Саша жил с Галиной Семеновной во второй половине дома и досаждал ей разговорами о том, что она многим обязана ему, не всегда уточняя, чем именно, но иногда все же его прорывало: мол, ты мне должна пристроить веранду, такую,  как у тебя. «С какой стать?» - спрашивала Туренина Нина Николаевна. «Есть кто-то, кто настраивает его против тетки», - отвечал ей Туренин.

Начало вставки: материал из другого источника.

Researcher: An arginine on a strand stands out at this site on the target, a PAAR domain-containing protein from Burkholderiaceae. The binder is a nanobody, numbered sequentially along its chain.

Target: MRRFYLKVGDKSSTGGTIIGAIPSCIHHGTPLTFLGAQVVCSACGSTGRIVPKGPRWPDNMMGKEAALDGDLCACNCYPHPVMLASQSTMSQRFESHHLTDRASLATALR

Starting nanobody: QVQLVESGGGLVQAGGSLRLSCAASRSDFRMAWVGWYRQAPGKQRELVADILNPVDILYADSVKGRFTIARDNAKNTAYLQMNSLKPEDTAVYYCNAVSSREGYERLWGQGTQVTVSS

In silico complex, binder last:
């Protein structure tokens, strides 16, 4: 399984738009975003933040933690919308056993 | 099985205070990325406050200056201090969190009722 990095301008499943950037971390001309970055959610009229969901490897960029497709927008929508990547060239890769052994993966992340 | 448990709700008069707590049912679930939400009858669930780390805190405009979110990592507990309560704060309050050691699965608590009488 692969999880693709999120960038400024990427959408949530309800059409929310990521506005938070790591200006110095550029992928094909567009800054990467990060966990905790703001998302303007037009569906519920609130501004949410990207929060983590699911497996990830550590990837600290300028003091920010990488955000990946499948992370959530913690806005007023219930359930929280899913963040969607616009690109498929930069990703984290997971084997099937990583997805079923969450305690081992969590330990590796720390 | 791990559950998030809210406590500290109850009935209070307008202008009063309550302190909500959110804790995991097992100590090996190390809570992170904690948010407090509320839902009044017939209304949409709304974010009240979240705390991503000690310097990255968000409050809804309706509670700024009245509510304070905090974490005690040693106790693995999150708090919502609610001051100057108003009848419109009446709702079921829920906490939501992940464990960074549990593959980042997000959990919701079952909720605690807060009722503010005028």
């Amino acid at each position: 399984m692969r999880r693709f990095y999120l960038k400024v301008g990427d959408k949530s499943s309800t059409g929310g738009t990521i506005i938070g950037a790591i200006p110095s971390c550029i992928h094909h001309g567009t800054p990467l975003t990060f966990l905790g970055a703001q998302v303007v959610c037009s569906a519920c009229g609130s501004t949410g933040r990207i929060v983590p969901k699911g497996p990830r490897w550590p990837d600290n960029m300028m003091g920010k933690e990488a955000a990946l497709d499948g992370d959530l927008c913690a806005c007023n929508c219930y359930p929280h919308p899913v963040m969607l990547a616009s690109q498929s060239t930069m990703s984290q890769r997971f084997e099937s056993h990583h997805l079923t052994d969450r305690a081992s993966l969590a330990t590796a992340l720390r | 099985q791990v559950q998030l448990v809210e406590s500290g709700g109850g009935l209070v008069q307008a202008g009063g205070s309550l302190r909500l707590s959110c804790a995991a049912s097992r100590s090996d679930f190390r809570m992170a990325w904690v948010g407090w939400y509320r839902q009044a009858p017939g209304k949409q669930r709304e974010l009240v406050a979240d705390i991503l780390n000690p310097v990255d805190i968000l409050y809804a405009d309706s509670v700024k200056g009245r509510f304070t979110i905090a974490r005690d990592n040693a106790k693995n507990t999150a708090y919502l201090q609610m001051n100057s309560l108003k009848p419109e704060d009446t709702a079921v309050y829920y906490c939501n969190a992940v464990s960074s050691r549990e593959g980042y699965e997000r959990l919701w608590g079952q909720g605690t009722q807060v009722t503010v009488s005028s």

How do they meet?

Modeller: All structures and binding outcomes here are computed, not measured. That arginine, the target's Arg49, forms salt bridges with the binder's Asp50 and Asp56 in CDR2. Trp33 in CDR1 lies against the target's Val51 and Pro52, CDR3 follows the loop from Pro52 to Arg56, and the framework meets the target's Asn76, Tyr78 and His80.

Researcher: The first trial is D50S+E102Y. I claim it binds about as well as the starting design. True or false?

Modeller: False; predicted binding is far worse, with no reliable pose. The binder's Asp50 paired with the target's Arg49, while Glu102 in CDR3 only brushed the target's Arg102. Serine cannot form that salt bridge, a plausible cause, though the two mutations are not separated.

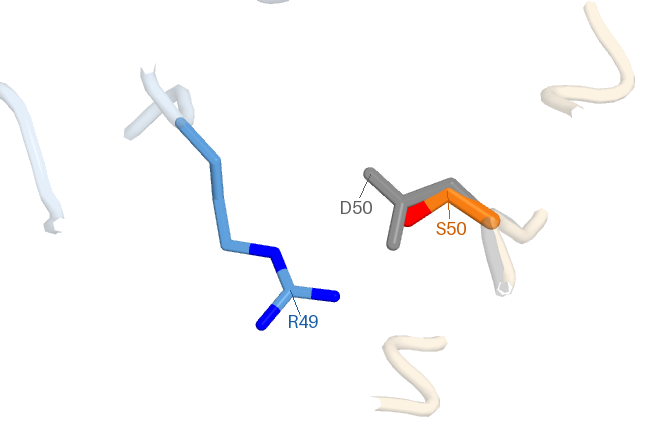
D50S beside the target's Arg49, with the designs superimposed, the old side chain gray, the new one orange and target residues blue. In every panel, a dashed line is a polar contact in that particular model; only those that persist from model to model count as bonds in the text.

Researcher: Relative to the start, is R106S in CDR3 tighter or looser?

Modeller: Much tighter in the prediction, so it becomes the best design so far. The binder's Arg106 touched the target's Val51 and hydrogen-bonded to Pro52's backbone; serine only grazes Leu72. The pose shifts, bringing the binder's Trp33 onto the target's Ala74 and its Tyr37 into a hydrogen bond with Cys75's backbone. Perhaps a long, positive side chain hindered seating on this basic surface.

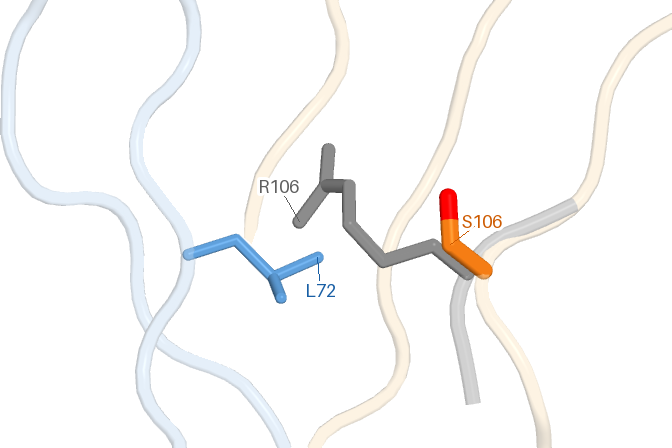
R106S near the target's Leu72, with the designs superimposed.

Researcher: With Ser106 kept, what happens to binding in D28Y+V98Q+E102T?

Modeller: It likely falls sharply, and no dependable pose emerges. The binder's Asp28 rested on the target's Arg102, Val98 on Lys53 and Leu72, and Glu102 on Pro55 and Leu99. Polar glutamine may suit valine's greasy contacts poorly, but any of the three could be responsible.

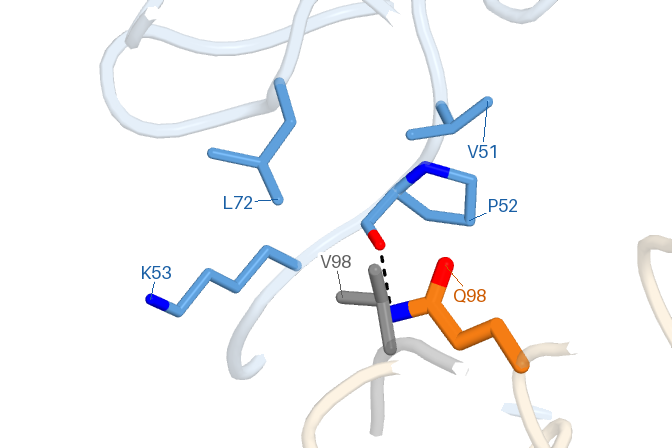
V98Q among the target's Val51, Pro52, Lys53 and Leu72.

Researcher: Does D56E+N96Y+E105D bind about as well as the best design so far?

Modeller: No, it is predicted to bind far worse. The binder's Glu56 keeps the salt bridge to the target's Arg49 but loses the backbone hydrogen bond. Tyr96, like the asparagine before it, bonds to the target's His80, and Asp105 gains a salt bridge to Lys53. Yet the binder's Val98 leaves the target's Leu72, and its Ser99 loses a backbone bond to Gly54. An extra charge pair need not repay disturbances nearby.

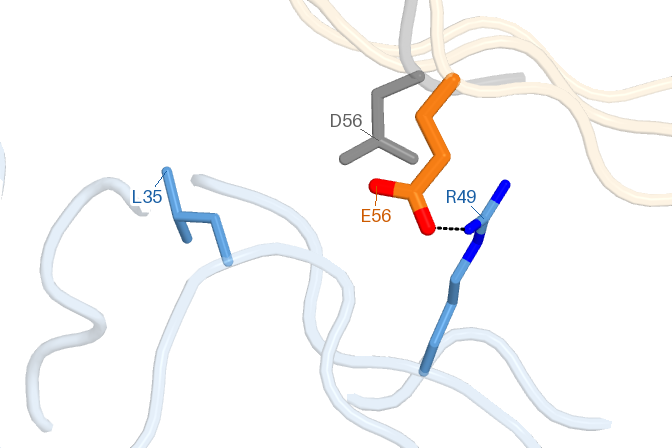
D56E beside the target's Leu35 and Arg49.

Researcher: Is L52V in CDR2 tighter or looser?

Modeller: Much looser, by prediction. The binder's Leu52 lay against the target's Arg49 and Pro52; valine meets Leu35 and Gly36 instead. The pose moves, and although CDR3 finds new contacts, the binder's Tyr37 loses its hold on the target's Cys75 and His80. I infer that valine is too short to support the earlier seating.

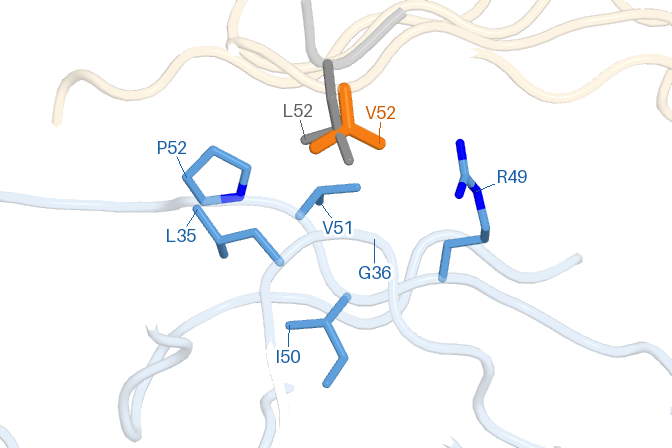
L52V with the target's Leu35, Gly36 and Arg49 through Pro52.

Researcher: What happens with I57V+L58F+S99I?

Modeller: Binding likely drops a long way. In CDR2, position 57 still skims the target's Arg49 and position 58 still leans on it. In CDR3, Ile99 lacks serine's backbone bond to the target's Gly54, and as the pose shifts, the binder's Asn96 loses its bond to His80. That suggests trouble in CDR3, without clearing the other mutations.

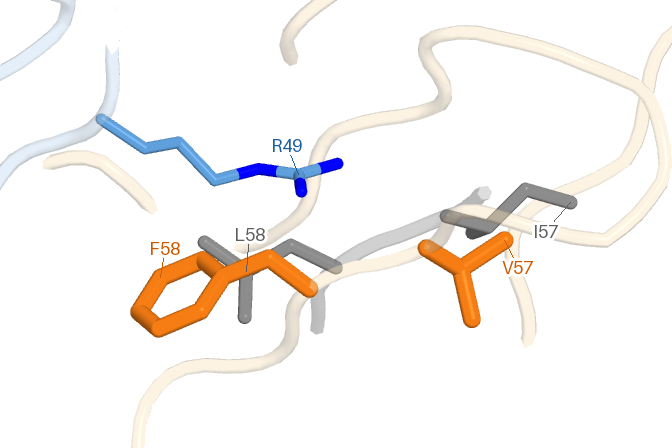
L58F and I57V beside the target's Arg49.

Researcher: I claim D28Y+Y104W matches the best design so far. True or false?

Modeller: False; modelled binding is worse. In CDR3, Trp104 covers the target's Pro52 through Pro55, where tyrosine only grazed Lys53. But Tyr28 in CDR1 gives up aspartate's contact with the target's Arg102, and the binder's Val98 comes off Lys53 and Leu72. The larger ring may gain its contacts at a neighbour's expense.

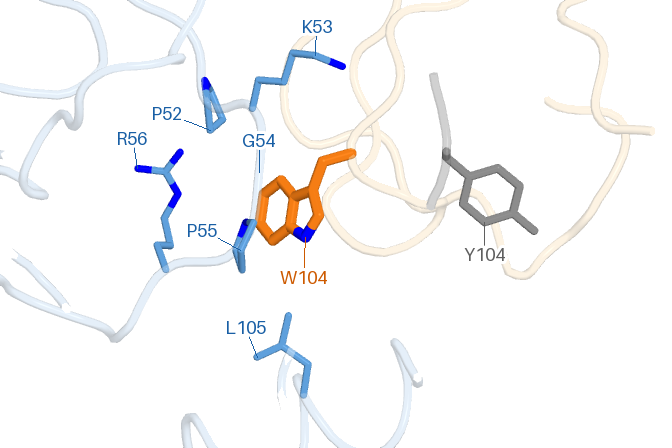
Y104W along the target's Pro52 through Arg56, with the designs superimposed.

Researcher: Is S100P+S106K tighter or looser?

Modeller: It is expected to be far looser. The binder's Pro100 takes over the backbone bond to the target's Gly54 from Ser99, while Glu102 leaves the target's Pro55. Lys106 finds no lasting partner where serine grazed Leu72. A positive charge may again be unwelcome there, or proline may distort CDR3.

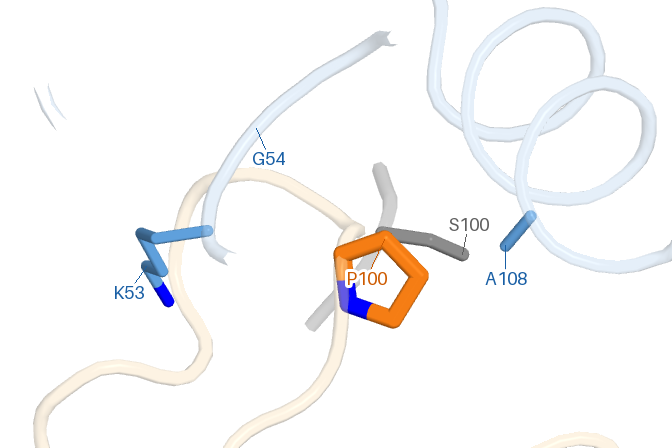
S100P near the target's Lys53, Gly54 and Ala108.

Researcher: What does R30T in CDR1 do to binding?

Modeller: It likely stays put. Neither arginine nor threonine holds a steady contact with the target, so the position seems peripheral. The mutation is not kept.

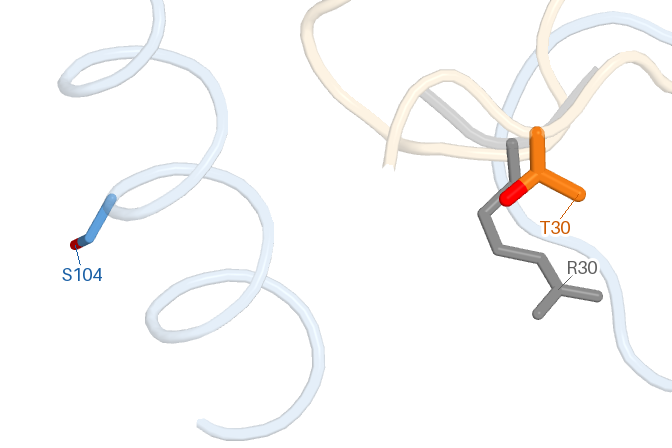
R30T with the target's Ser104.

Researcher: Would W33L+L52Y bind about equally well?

Такой Саша Нине Николаевне не нравился. Она тут же вставала на сторону Галины Семеновны, а Сашу наоборот ругала, мол, он нигде не работает (здесь она была неправа: тот работал сторожем), пьет водку и водит к себе друзей, известно каких, к этому надо добавить, что он не платит за отопление, да мало ли еще такого, что надо сделать, но он не делает, а если делает, то во вред себе и другим чего. Поэтому упрекал тетку еще и в том, что она на него всем жалуется, при этом имея в виду именно Нину Николаевну. То, что он начал с ней здороваться – новость. Хотя должен был сердиться на нее и обходить ее стороной. Но тут одно «но». Он, может, и сердился бы на нее, если б она не была женой Туренина.

В прошлом году после сентября он исчез. Опять Туренин ныл: «Где Саша? Саши нет», - и дальше в том же духе, что, наверное, умер. Тогда он почти попал в точку, то есть Саша мог умереть: его тошнило, он рвал, у него вздулся живот, ужасная боль под ребром не давала ему покоя ни днем, ни ночью. Он еще некоторое время храбрился (воображал) перед теткой: мол, я уже пожил, можно и умереть - но когда боль стала невыносимой, разрешил вызвать скорую помощь. Деньги платила Галина Семеновна. Нина Николаевна опять возмущалась: «Как это так. У него есть взрослые дочери». «Такой, видно, хороший папа», - в тон ей отвечал Туренин.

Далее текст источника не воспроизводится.